Angolans go to the polls on Wednesday to pick their first new president in decades, but money-laundering and bribery cases in Portugal are raising questions about the ability of Africa’s No. 2 oil producer to tackle corruption and right its economy.
By

Gabriele Steinhauser in Luanda, Angola, and

Patricia Kowsmann in Lisbon

João Lourenço, the front-running presidential candidate of the People’s Movement for the Liberation of Angola, attends a campaign rally in Lobito, Angola, on Aug. 17.Photo: MANUEL DE ALMEIDA/European Pressphoto Agency

Angolans go to the polls this week to pick their first new president in decades, but money-laundering and bribery cases are raising questions about the ability of Africa’s No. 2 oil producer to tackle corruption and right its economy.

João Lourenço, a former general who is favored to win Wednesday’s election, has promised to increase transparency as low oil prices have crippled government resources and the kwanza currency.

How he responds to the cases in the country’s old colonial master Portugal will go a long way toward determining whether Angola, which Transparency International has rated one of the world’s most corrupt nations, can clean up its act.

Although Angola’s per-capita gross domestic product of $4,342 is among the highest in sub-Saharan Africa, the majority of its 29 million people live in poverty.
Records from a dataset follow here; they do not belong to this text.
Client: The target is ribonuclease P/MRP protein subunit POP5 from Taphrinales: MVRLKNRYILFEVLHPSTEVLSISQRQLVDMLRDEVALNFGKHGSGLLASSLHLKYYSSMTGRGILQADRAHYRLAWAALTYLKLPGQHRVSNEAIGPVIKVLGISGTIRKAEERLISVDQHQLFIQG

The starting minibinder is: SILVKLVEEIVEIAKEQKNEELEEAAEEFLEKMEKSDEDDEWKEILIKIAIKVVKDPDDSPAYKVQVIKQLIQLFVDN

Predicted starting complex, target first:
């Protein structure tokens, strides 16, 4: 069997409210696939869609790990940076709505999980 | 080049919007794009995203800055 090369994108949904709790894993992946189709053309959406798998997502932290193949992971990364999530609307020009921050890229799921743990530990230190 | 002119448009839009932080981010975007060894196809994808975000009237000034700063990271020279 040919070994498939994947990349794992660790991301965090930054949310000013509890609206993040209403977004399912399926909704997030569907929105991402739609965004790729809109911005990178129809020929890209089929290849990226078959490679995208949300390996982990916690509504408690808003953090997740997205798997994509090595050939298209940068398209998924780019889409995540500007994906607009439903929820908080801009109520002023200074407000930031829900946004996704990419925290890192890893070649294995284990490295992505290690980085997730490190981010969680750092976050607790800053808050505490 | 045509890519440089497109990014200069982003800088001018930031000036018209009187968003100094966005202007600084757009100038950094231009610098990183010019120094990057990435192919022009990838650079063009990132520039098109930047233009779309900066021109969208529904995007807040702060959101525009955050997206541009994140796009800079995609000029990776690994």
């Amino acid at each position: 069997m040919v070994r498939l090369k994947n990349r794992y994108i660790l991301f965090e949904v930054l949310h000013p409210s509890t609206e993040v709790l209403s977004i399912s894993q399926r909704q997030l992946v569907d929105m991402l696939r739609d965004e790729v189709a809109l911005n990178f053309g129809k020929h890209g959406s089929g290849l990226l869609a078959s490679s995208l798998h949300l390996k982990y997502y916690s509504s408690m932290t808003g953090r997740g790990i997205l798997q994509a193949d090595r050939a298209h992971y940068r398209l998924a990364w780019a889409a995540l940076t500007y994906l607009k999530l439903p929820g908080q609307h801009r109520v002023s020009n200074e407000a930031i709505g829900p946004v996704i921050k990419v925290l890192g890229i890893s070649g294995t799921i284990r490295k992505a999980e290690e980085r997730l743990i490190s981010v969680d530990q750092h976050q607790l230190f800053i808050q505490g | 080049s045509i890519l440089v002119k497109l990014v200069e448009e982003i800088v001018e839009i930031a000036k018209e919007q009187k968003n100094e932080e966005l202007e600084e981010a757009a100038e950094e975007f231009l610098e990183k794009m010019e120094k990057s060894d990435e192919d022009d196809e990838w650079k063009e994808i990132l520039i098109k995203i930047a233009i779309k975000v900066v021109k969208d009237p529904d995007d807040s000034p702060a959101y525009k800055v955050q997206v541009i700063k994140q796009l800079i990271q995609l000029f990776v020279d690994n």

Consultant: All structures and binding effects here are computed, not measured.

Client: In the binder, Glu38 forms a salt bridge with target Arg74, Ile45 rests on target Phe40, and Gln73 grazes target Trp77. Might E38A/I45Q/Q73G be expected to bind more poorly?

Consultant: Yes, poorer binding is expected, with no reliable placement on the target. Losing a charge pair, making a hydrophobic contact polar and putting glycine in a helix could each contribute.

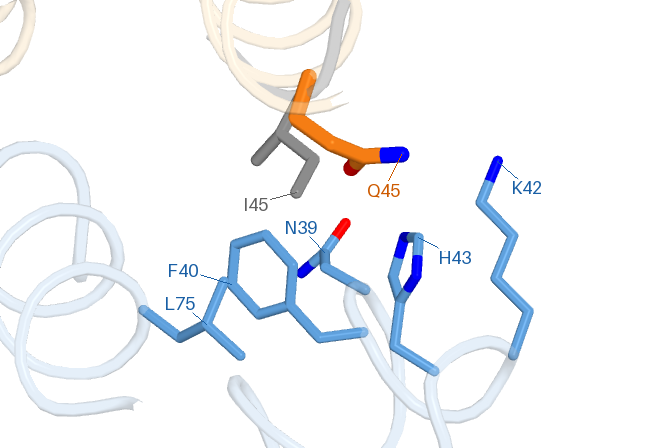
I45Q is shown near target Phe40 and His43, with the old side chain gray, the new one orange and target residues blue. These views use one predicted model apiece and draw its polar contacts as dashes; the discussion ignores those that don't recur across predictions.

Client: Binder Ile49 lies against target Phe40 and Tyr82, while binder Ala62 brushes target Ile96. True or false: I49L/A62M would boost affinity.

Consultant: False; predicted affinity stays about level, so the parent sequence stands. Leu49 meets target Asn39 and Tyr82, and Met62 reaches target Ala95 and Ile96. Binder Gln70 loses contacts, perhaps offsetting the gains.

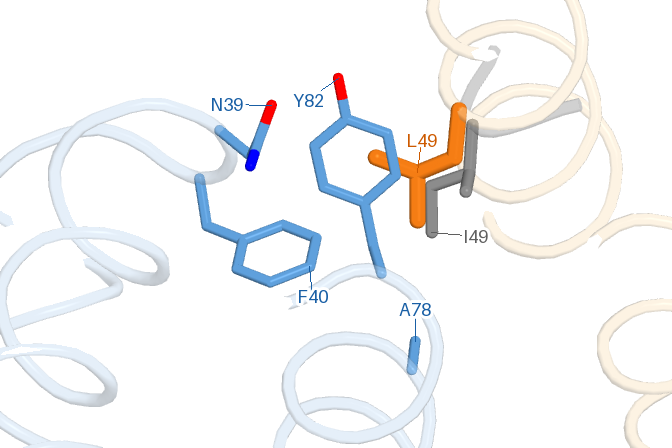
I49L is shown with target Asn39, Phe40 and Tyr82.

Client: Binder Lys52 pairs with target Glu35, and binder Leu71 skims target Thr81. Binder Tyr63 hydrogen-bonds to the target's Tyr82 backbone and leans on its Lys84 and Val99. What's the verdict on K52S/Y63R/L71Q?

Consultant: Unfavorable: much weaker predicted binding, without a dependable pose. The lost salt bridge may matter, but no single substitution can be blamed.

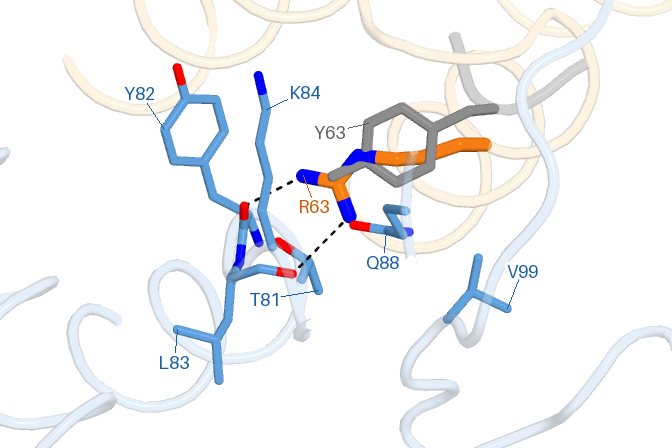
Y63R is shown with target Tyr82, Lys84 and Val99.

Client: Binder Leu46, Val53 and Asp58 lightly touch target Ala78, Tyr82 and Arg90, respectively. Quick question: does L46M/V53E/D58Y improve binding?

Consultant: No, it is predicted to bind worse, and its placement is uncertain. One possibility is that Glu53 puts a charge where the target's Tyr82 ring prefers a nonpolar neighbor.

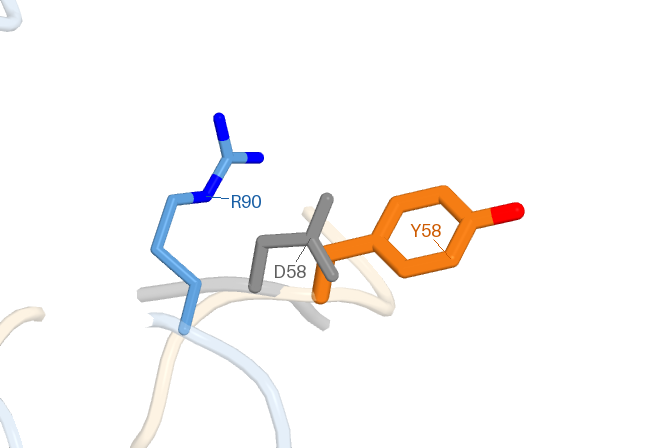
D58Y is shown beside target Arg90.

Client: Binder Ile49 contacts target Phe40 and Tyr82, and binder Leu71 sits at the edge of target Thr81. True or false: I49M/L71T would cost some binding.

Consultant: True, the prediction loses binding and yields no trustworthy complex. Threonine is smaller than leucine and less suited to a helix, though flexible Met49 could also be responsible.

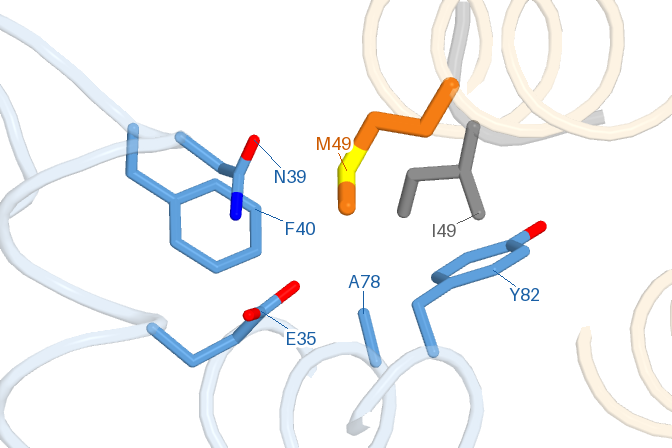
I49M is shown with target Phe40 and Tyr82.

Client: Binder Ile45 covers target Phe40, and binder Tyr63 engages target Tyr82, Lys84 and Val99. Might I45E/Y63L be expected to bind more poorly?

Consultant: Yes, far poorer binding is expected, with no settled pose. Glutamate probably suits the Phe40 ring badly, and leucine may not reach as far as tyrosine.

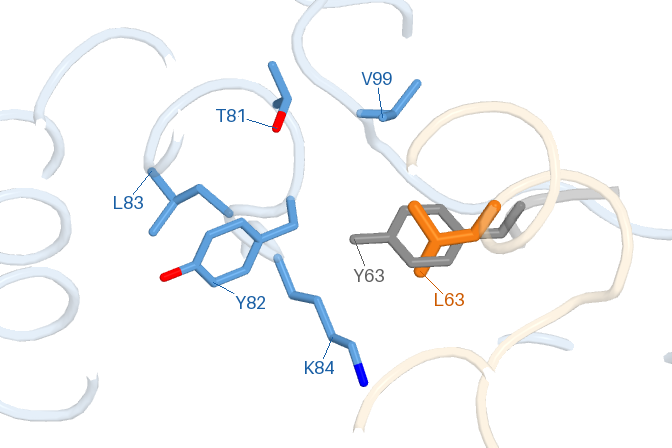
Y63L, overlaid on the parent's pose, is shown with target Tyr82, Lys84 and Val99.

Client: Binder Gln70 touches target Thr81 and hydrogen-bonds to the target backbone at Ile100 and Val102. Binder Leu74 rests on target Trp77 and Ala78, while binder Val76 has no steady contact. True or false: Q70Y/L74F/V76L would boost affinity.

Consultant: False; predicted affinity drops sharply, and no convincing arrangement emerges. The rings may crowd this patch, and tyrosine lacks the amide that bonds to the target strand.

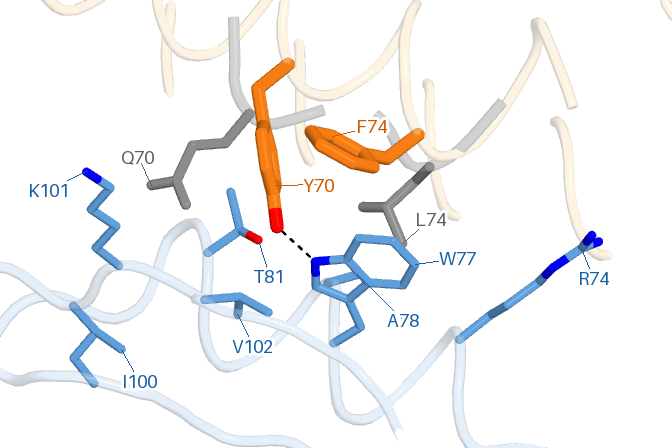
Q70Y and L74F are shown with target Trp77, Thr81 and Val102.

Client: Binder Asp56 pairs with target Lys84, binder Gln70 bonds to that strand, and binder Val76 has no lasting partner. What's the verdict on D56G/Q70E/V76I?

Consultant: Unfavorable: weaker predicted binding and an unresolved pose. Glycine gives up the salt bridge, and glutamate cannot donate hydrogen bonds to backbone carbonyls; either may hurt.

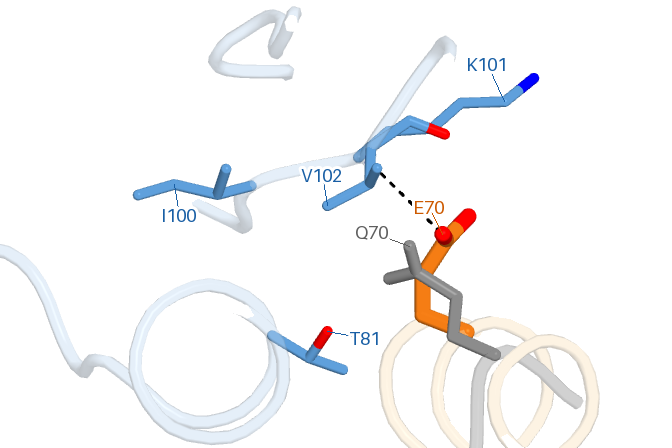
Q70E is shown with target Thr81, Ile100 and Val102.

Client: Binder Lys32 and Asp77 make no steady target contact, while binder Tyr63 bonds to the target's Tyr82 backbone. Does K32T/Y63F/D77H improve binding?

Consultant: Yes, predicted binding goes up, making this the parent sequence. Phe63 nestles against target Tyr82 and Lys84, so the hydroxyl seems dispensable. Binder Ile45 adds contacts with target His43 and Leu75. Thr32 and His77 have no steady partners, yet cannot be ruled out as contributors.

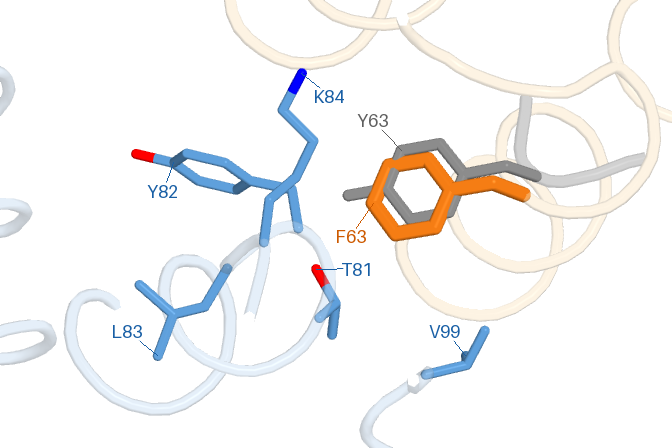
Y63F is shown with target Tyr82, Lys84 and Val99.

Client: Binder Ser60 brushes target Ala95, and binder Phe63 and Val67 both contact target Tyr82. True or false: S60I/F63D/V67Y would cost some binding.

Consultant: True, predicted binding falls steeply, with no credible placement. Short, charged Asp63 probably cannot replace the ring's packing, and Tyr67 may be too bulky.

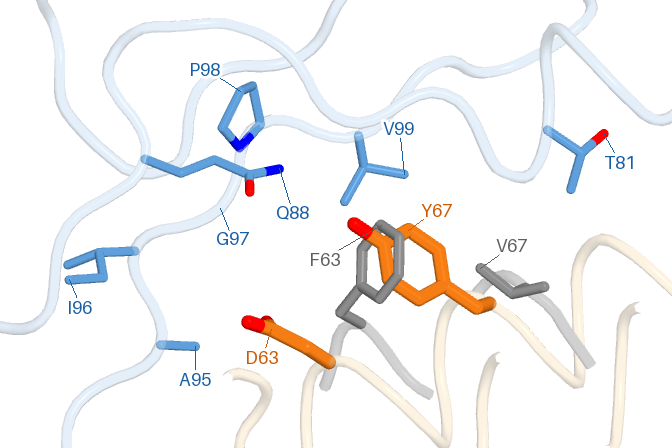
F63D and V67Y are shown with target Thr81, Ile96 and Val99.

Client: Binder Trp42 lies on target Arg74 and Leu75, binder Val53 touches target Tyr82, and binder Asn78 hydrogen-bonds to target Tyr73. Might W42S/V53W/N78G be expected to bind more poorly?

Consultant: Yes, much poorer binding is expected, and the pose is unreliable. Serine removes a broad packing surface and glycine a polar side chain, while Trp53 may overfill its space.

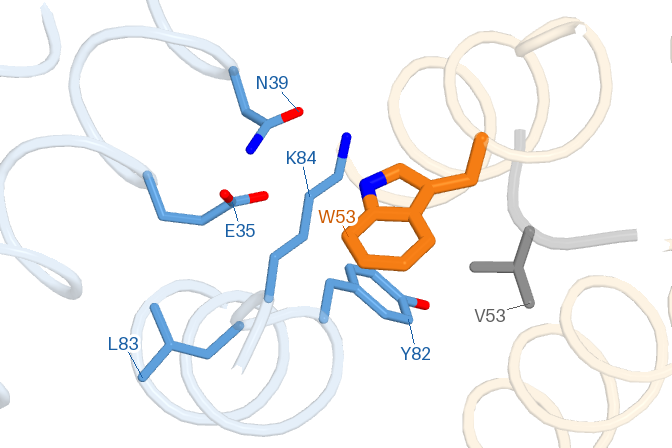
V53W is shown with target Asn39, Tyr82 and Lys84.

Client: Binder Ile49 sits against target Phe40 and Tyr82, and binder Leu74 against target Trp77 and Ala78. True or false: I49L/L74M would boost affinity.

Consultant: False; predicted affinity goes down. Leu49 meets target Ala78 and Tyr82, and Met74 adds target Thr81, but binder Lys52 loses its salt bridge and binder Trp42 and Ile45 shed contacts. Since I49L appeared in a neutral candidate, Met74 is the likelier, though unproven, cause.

At 52.4 years, it has the world’s second-lowest average life expectancy, behind only much poorer Sierra Leone.

The cases have implicated key members of the regime of longtime President José Eduardo dos Santos, and Sonangol, the state oil company that has powered the southern African nation’s economy since the country emerged from civil war in 2002.

They shine a light on how prominent Angolans were allegedly able to funnel millions of dollars into luxury Portuguese properties even as its citizens remained among the world’s poorest, but also illustrate European authorities’ heightened efforts to rein in potentially illicit financial flows from Africa.

A spokesman for Mr. dos Santos, who isn’t implicated in any of the cases, declined to comment.

“The Portuguese seem to be kicking into action,” said Ricardo Soares de Oliveira, associate professor of African politics at Oxford University.